■ **Description of the task**: Select, from the data, each line where "glutamine" occurs.

■ **Source information**:
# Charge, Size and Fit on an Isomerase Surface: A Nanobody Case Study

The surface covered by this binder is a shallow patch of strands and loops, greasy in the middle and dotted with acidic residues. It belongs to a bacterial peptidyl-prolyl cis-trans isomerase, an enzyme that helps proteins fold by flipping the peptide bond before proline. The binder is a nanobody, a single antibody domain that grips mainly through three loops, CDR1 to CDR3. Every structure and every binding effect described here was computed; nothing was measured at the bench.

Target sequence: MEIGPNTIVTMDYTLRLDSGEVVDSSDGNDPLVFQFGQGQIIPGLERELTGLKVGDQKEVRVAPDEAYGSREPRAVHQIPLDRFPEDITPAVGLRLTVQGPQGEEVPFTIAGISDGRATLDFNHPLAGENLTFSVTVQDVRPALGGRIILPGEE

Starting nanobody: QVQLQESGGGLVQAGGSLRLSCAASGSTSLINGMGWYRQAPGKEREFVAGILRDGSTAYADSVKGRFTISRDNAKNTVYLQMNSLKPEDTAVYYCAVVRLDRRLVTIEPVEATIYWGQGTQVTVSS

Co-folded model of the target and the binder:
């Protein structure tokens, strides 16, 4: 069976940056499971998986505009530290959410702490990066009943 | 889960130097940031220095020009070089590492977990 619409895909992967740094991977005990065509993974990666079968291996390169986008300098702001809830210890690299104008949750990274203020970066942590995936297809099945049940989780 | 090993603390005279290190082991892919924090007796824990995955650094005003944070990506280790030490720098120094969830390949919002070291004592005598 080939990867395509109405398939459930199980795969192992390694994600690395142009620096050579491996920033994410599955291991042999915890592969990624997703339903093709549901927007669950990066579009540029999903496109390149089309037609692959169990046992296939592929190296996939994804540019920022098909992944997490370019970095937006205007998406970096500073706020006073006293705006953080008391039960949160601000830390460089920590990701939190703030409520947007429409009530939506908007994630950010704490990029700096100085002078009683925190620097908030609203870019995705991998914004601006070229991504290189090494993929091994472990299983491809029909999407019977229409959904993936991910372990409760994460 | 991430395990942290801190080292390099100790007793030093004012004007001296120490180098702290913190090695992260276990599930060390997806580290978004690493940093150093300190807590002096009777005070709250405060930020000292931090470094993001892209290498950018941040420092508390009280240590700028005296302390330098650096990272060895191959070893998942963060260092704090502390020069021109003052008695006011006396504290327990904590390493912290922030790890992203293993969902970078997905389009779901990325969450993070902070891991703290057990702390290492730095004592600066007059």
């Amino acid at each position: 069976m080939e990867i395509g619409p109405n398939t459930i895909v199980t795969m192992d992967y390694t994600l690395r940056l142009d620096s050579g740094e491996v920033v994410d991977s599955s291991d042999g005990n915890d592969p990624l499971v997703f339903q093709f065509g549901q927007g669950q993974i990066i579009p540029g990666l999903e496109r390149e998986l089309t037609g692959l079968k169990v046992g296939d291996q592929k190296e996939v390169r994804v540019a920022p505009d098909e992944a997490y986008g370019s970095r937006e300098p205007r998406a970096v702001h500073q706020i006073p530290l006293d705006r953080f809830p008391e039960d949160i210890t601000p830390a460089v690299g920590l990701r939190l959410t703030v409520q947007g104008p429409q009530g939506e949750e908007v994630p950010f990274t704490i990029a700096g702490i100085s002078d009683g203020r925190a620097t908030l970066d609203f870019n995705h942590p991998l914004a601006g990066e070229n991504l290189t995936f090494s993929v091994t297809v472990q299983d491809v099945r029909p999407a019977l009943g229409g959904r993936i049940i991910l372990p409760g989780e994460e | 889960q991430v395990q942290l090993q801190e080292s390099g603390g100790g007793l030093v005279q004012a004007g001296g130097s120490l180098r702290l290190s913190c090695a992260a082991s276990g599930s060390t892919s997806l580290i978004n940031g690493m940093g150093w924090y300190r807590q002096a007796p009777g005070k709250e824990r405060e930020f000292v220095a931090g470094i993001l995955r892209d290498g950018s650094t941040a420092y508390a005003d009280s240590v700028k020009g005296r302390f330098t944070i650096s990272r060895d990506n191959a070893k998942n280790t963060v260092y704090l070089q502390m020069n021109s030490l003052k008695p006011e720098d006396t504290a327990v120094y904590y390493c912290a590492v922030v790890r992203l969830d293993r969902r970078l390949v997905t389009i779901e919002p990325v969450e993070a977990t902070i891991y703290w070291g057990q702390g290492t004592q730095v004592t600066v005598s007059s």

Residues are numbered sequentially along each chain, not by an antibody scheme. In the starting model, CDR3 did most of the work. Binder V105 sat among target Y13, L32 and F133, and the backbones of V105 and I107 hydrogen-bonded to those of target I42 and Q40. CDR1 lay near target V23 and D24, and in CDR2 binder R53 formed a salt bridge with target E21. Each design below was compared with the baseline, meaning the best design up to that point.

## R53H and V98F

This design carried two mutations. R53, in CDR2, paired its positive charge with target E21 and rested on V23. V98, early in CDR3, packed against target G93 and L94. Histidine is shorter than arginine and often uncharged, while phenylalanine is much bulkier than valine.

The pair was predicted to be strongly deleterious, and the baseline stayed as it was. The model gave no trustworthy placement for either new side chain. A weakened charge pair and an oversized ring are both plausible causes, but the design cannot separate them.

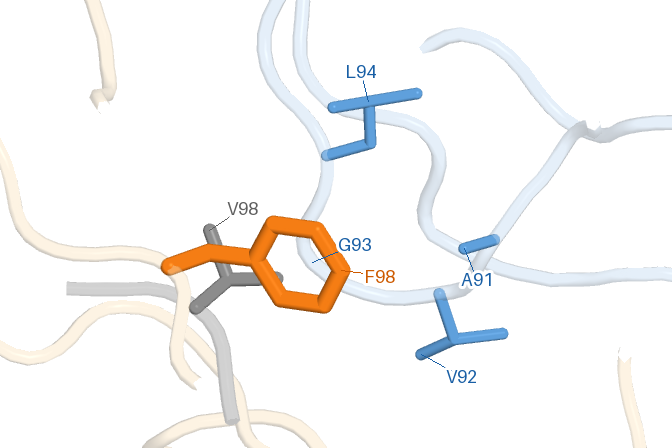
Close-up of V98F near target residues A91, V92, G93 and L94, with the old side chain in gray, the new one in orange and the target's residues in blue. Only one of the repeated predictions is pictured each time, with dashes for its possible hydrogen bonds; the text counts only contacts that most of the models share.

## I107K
...
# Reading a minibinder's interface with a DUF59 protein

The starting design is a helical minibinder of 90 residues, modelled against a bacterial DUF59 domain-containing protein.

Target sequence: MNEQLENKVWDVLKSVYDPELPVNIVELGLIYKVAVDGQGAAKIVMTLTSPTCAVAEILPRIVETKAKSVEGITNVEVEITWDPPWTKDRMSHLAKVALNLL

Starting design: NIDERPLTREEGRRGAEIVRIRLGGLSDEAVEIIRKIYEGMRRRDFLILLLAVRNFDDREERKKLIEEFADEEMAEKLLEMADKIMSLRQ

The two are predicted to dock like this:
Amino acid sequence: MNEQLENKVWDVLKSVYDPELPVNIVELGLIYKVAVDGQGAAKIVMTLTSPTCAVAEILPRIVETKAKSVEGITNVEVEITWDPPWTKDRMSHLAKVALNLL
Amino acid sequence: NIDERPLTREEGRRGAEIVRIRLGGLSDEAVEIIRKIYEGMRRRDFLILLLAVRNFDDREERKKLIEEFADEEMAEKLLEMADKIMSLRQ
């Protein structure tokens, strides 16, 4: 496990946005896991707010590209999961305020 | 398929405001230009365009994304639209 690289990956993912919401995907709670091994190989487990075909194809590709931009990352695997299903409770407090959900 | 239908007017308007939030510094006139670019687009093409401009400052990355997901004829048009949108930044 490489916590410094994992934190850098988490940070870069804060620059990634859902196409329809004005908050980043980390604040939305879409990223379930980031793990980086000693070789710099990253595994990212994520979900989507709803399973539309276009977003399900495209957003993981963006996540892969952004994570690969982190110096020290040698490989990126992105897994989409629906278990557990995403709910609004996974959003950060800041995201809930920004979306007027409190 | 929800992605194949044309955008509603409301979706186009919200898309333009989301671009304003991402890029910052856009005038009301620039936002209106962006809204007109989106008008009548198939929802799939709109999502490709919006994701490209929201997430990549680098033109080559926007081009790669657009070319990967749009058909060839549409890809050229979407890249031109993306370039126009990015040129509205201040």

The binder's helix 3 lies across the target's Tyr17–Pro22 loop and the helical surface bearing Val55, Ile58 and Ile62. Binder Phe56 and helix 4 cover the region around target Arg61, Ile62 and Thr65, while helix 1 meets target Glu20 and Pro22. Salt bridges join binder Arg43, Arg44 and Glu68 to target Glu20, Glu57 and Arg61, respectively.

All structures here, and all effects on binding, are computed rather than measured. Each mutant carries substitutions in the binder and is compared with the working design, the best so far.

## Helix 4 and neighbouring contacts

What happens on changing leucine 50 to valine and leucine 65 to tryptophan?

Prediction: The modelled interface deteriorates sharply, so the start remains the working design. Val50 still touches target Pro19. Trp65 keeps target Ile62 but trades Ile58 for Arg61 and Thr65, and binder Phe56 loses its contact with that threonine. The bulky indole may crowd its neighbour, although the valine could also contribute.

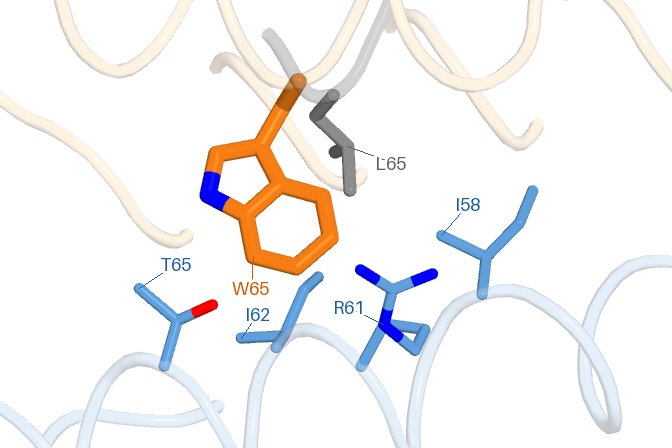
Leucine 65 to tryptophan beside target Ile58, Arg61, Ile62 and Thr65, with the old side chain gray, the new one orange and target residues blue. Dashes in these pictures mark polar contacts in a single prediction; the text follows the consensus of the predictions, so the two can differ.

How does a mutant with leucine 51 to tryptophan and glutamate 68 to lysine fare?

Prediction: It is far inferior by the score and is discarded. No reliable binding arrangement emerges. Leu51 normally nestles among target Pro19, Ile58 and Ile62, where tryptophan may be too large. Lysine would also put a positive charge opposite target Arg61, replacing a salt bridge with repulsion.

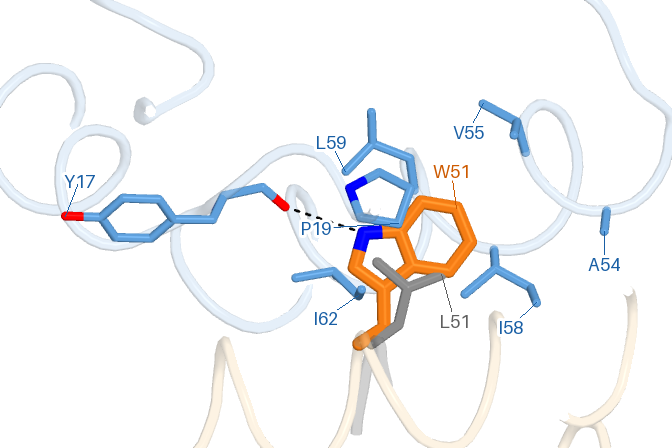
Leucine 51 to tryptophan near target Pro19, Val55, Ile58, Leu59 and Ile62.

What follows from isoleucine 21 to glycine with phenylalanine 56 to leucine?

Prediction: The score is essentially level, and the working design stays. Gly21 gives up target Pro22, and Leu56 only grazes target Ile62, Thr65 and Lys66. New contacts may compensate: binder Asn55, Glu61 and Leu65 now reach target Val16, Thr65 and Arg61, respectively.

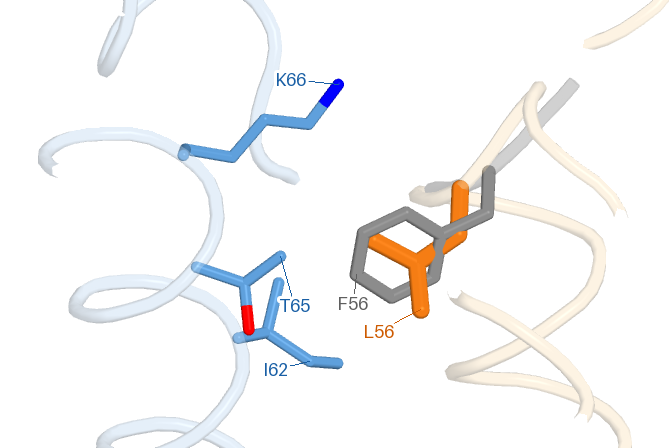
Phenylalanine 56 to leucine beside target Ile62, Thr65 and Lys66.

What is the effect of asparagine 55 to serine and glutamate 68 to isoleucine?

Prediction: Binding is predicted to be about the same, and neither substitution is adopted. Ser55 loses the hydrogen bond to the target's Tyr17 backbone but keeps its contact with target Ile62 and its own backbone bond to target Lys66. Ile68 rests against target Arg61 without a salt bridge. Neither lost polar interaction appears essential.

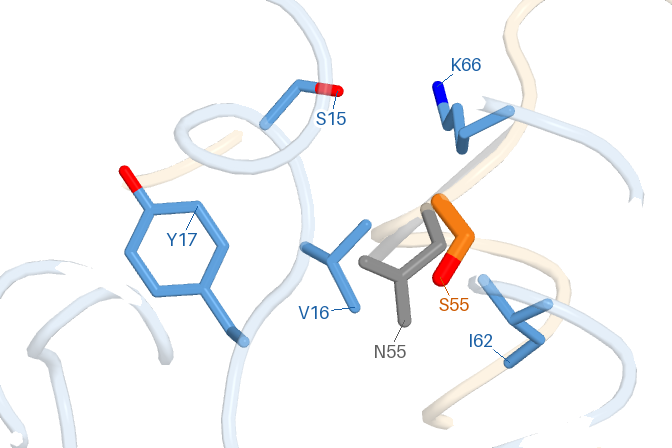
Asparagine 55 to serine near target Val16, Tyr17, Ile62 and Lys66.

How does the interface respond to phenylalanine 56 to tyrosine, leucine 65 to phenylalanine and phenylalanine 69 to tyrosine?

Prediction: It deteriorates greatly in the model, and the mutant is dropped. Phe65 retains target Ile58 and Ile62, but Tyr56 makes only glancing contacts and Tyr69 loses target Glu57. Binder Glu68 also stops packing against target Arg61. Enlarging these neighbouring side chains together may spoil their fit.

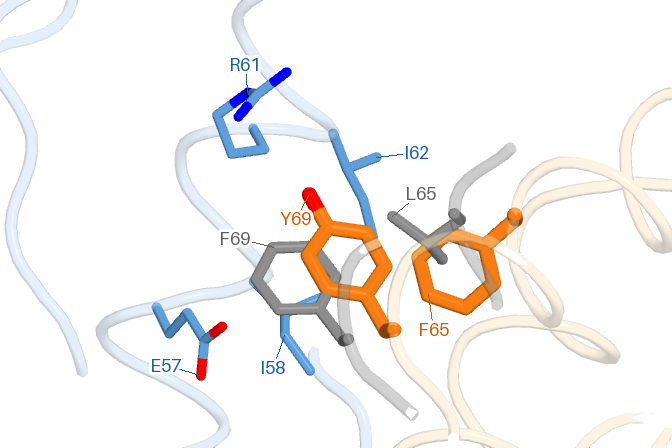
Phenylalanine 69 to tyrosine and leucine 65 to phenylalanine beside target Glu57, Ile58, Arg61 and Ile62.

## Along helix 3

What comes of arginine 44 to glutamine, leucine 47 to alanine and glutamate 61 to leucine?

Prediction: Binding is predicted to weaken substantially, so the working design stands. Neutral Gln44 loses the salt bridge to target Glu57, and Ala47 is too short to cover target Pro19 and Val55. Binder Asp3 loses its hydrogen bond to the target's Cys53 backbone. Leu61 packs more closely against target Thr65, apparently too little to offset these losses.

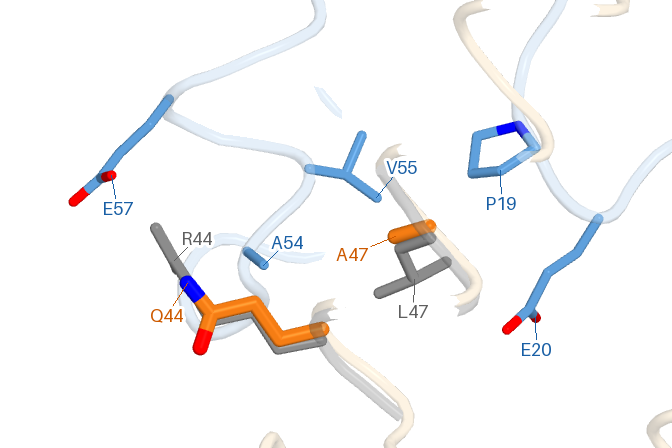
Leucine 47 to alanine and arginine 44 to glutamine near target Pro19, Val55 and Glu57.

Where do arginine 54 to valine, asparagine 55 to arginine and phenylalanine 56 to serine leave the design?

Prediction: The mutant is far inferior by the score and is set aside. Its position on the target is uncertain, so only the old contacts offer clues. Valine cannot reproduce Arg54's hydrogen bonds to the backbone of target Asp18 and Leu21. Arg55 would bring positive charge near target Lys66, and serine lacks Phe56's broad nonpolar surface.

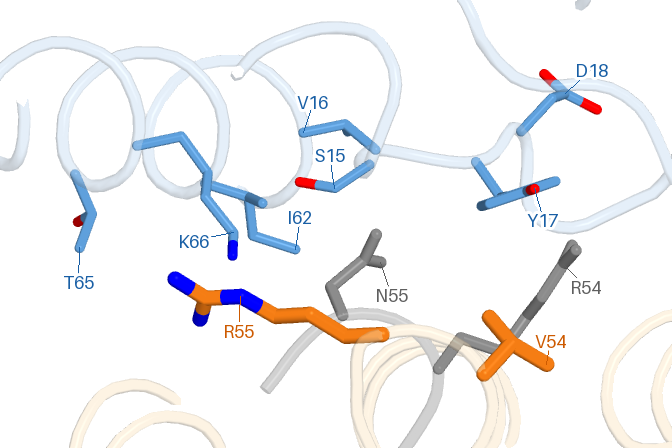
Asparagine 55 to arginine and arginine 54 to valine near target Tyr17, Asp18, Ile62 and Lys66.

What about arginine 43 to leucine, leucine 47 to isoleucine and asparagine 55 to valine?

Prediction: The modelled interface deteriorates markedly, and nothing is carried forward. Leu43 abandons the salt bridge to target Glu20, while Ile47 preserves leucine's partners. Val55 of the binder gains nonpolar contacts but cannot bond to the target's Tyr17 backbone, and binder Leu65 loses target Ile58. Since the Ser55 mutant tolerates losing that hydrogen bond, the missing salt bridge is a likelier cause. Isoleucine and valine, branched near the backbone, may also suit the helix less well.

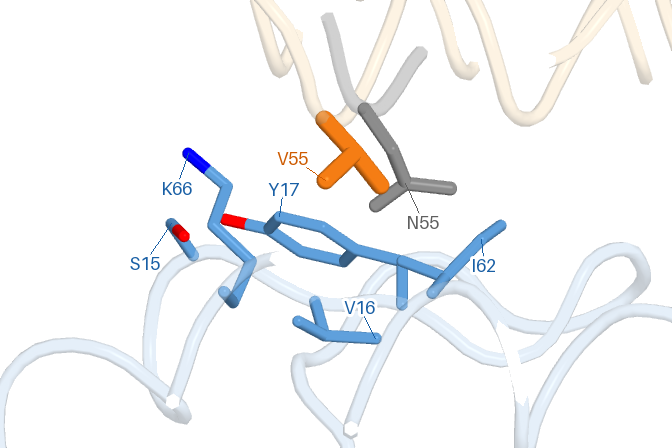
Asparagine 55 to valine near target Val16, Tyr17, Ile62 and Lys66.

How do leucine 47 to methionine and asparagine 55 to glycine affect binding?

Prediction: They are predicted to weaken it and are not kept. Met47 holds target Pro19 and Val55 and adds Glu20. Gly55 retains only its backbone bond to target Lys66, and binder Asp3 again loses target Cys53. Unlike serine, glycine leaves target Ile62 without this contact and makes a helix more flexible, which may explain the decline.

■ **Output below**:
What comes of arginine 44 to glutamine, leucine 47 to alanine and glutamate 61 to leucine?
Leucine 47 to alanine and arginine 44 to glutamine near target Pro19, Val55 and Glu57.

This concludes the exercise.